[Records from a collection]
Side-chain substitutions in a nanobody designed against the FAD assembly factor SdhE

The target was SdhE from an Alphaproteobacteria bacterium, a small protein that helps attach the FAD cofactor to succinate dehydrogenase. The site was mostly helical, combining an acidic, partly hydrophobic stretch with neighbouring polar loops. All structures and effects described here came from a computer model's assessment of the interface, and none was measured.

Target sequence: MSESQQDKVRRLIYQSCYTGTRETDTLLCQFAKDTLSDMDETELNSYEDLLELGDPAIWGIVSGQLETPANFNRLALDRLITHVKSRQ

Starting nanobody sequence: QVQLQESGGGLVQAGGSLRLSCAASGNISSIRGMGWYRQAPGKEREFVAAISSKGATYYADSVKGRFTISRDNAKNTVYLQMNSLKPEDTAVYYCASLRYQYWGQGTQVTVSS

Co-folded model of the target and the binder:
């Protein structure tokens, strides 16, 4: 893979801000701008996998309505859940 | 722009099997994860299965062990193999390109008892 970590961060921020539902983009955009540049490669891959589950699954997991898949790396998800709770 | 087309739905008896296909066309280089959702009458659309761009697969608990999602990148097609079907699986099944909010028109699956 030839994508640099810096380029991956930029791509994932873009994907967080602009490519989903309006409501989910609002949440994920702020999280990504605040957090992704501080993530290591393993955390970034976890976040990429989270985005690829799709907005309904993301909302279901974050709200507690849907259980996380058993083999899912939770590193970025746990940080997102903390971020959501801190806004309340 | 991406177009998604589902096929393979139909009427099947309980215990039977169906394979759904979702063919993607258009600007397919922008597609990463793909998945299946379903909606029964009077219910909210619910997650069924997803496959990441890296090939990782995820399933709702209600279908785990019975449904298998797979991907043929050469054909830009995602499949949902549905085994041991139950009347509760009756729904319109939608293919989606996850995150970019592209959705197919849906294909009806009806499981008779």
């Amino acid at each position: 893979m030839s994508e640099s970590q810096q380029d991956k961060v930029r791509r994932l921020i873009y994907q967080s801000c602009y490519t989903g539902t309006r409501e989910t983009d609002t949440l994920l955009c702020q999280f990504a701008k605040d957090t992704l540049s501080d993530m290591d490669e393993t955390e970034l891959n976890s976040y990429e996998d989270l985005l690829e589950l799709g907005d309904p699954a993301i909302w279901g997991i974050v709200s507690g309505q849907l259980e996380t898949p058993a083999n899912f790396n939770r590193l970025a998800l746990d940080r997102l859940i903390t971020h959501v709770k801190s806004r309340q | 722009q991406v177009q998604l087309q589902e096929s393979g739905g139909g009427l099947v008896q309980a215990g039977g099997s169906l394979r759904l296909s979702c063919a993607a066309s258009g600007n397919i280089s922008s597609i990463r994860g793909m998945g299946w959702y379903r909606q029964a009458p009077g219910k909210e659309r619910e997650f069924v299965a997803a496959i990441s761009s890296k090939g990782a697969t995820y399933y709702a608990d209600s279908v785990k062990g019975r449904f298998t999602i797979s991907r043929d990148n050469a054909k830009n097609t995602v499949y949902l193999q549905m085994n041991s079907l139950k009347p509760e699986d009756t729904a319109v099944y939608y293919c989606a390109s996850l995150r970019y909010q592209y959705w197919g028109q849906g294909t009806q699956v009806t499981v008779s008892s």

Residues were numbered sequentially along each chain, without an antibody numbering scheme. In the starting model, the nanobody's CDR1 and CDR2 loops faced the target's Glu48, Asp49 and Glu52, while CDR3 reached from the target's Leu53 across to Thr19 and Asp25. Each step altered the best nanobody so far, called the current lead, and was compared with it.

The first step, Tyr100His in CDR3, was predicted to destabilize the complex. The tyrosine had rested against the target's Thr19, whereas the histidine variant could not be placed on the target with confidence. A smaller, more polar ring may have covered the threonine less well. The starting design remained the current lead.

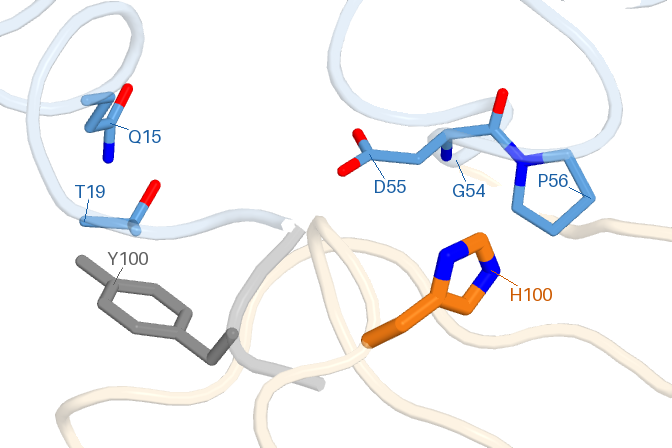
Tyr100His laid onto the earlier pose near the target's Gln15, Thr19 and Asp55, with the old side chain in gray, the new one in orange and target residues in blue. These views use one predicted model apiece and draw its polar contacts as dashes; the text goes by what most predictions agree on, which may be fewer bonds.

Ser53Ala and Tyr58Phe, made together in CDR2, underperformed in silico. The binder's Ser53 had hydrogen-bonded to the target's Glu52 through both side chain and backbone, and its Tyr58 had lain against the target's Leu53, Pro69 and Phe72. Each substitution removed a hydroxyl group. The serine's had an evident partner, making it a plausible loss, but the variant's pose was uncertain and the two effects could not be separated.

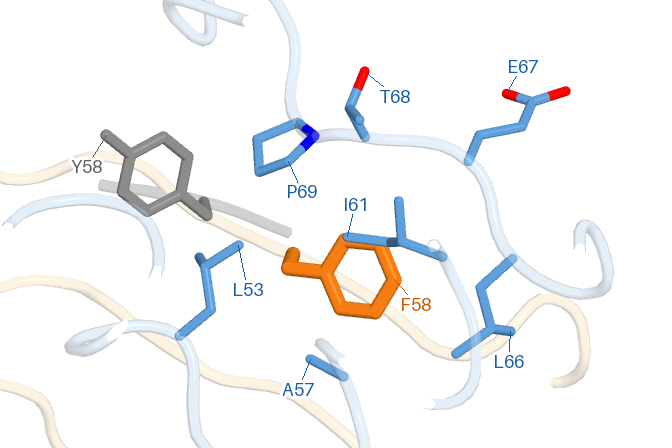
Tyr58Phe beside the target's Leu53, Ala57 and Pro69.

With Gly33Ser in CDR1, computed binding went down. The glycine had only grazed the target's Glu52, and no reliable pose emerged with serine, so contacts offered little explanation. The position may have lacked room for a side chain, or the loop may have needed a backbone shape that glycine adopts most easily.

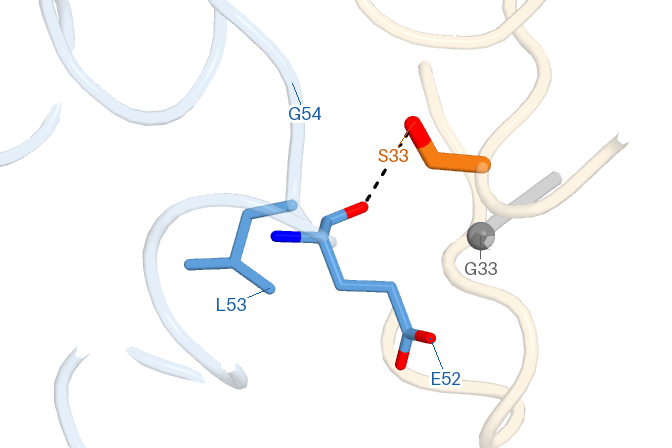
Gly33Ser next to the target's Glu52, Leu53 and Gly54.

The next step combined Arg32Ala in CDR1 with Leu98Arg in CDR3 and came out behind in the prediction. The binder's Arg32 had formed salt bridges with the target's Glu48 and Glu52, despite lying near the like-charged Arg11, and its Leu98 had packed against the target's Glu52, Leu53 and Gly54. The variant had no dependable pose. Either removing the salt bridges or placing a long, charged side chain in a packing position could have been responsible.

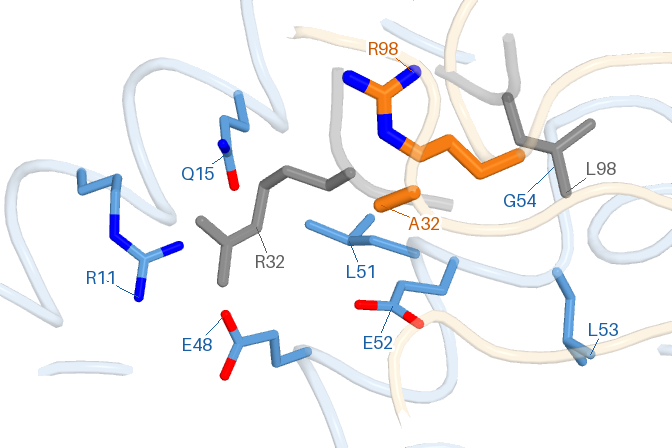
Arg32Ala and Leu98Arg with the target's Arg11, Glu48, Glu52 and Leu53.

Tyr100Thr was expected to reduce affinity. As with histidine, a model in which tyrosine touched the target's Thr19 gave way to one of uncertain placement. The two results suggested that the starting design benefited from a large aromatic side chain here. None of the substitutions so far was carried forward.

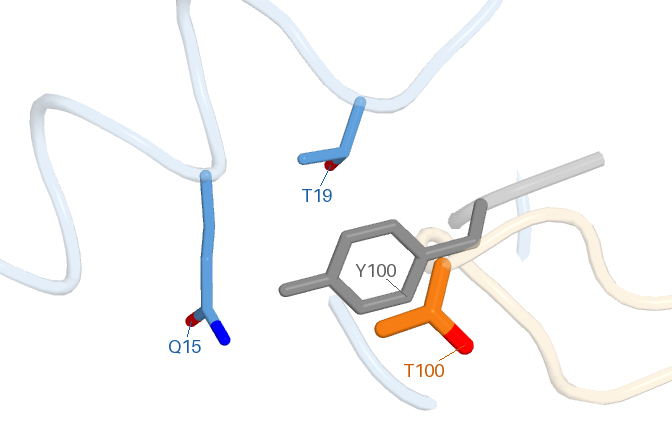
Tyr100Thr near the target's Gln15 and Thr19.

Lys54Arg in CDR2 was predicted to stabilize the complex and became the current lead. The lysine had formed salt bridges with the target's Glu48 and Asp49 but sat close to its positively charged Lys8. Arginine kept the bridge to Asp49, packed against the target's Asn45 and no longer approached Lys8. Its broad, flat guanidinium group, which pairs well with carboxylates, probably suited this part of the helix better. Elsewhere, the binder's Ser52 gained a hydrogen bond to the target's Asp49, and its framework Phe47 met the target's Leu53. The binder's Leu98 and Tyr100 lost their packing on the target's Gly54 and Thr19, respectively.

## Task details
Now transcribe all the entries above exactly, so that no picture is carried over.

## Solution to this task
Side-chain substitutions in a nanobody designed against the FAD assembly factor SdhE

The target was SdhE from an Alphaproteobacteria bacterium, a small protein that helps attach the FAD cofactor to succinate dehydrogenase. The site was mostly helical, combining an acidic, partly hydrophobic stretch with neighbouring polar loops. All structures and effects described here came from a computer model's assessment of the interface, and none was measured.

Target sequence: MSESQQDKVRRLIYQSCYTGTRETDTLLCQFAKDTLSDMDETELNSYEDLLELGDPAIWGIVSGQLETPANFNRLALDRLITHVKSRQ

Starting nanobody sequence: QVQLQESGGGLVQAGGSLRLSCAASGNISSIRGMGWYRQAPGKEREFVAAISSKGATYYADSVKGRFTISRDNAKNTVYLQMNSLKPEDTAVYYCASLRYQYWGQGTQVTVSS

Co-folded model of the target and the binder:
């Protein structure tokens, strides 16, 4: 893979801000701008996998309505859940 | 722009099997994860299965062990193999390109008892 970590961060921020539902983009955009540049490669891959589950699954997991898949790396998800709770 | 087309739905008896296909066309280089959702009458659309761009697969608990999602990148097609079907699986099944909010028109699956 030839994508640099810096380029991956930029791509994932873009994907967080602009490519989903309006409501989910609002949440994920702020999280990504605040957090992704501080993530290591393993955390970034976890976040990429989270985005690829799709907005309904993301909302279901974050709200507690849907259980996380058993083999899912939770590193970025746990940080997102903390971020959501801190806004309340 | 991406177009998604589902096929393979139909009427099947309980215990039977169906394979759904979702063919993607258009600007397919922008597609990463793909998945299946379903909606029964009077219910909210619910997650069924997803496959990441890296090939990782995820399933709702209600279908785990019975449904298998797979991907043929050469054909830009995602499949949902549905085994041991139950009347509760009756729904319109939608293919989606996850995150970019592209959705197919849906294909009806009806499981008779």
């Amino acid at each position: 893979m030839s994508e640099s970590q810096q380029d991956k961060v930029r791509r994932l921020i873009y994907q967080s801000c602009y490519t989903g539902t309006r409501e989910t983009d609002t949440l994920l955009c702020q999280f990504a701008k605040d957090t992704l540049s501080d993530m290591d490669e393993t955390e970034l891959n976890s976040y990429e996998d989270l985005l690829e589950l799709g907005d309904p699954a993301i909302w279901g997991i974050v709200s507690g309505q849907l259980e996380t898949p058993a083999n899912f790396n939770r590193l970025a998800l746990d940080r997102l859940i903390t971020h959501v709770k801190s806004r309340q | 722009q991406v177009q998604l087309q589902e096929s393979g739905g139909g009427l099947v008896q309980a215990g039977g099997s169906l394979r759904l296909s979702c063919a993607a066309s258009g600007n397919i280089s922008s597609i990463r994860g793909m998945g299946w959702y379903r909606q029964a009458p009077g219910k909210e659309r619910e997650f069924v299965a997803a496959i990441s761009s890296k090939g990782a697969t995820y399933y709702a608990d209600s279908v785990k062990g019975r449904f298998t999602i797979s991907r043929d990148n050469a054909k830009n097609t995602v499949y949902l193999q549905m085994n041991s079907l139950k009347p509760e699986d009756t729904a319109v099944y939608y293919c989606a390109s996850l995150r970019y909010q592209y959705w197919g028109q849906g294909t009806q699956v009806t499981v008779s008892s």

Residues were numbered sequentially along each chain, without an antibody numbering scheme. In the starting model, the nanobody's CDR1 and CDR2 loops faced the target's Glu48, Asp49 and Glu52, while CDR3 reached from the target's Leu53 across to Thr19 and Asp25. Each step altered the best nanobody so far, called the current lead, and was compared with it.

The first step, Tyr100His in CDR3, was predicted to destabilize the complex. The tyrosine had rested against the target's Thr19, whereas the histidine variant could not be placed on the target with confidence. A smaller, more polar ring may have covered the threonine less well. The starting design remained the current lead.

Tyr100His laid onto the earlier pose near the target's Gln15, Thr19 and Asp55, with the old side chain in gray, the new one in orange and target residues in blue. These views use one predicted model apiece and draw its polar contacts as dashes; the text goes by what most predictions agree on, which may be fewer bonds.

Ser53Ala and Tyr58Phe, made together in CDR2, underperformed in silico. The binder's Ser53 had hydrogen-bonded to the target's Glu52 through both side chain and backbone, and its Tyr58 had lain against the target's Leu53, Pro69 and Phe72. Each substitution removed a hydroxyl group. The serine's had an evident partner, making it a plausible loss, but the variant's pose was uncertain and the two effects could not be separated.

Tyr58Phe beside the target's Leu53, Ala57 and Pro69.

With Gly33Ser in CDR1, computed binding went down. The glycine had only grazed the target's Glu52, and no reliable pose emerged with serine, so contacts offered little explanation. The position may have lacked room for a side chain, or the loop may have needed a backbone shape that glycine adopts most easily.

Gly33Ser next to the target's Glu52, Leu53 and Gly54.

The next step combined Arg32Ala in CDR1 with Leu98Arg in CDR3 and came out behind in the prediction. The binder's Arg32 had formed salt bridges with the target's Glu48 and Glu52, despite lying near the like-charged Arg11, and its Leu98 had packed against the target's Glu52, Leu53 and Gly54. The variant had no dependable pose. Either removing the salt bridges or placing a long, charged side chain in a packing position could have been responsible.

Arg32Ala and Leu98Arg with the target's Arg11, Glu48, Glu52 and Leu53.

Tyr100Thr was expected to reduce affinity. As with histidine, a model in which tyrosine touched the target's Thr19 gave way to one of uncertain placement. The two results suggested that the starting design benefited from a large aromatic side chain here. None of the substitutions so far was carried forward.

Tyr100Thr near the target's Gln15 and Thr19.

Lys54Arg in CDR2 was predicted to stabilize the complex and became the current lead. The lysine had formed salt bridges with the target's Glu48 and Asp49 but sat close to its positively charged Lys8. Arginine kept the bridge to Asp49, packed against the target's Asn45 and no longer approached Lys8. Its broad, flat guanidinium group, which pairs well with carboxylates, probably suited this part of the helix better. Elsewhere, the binder's Ser52 gained a hydrogen bond to the target's Asp49, and its framework Phe47 met the target's Leu53. The binder's Leu98 and Tyr100 lost their packing on the target's Gly54 and Thr19, respectively.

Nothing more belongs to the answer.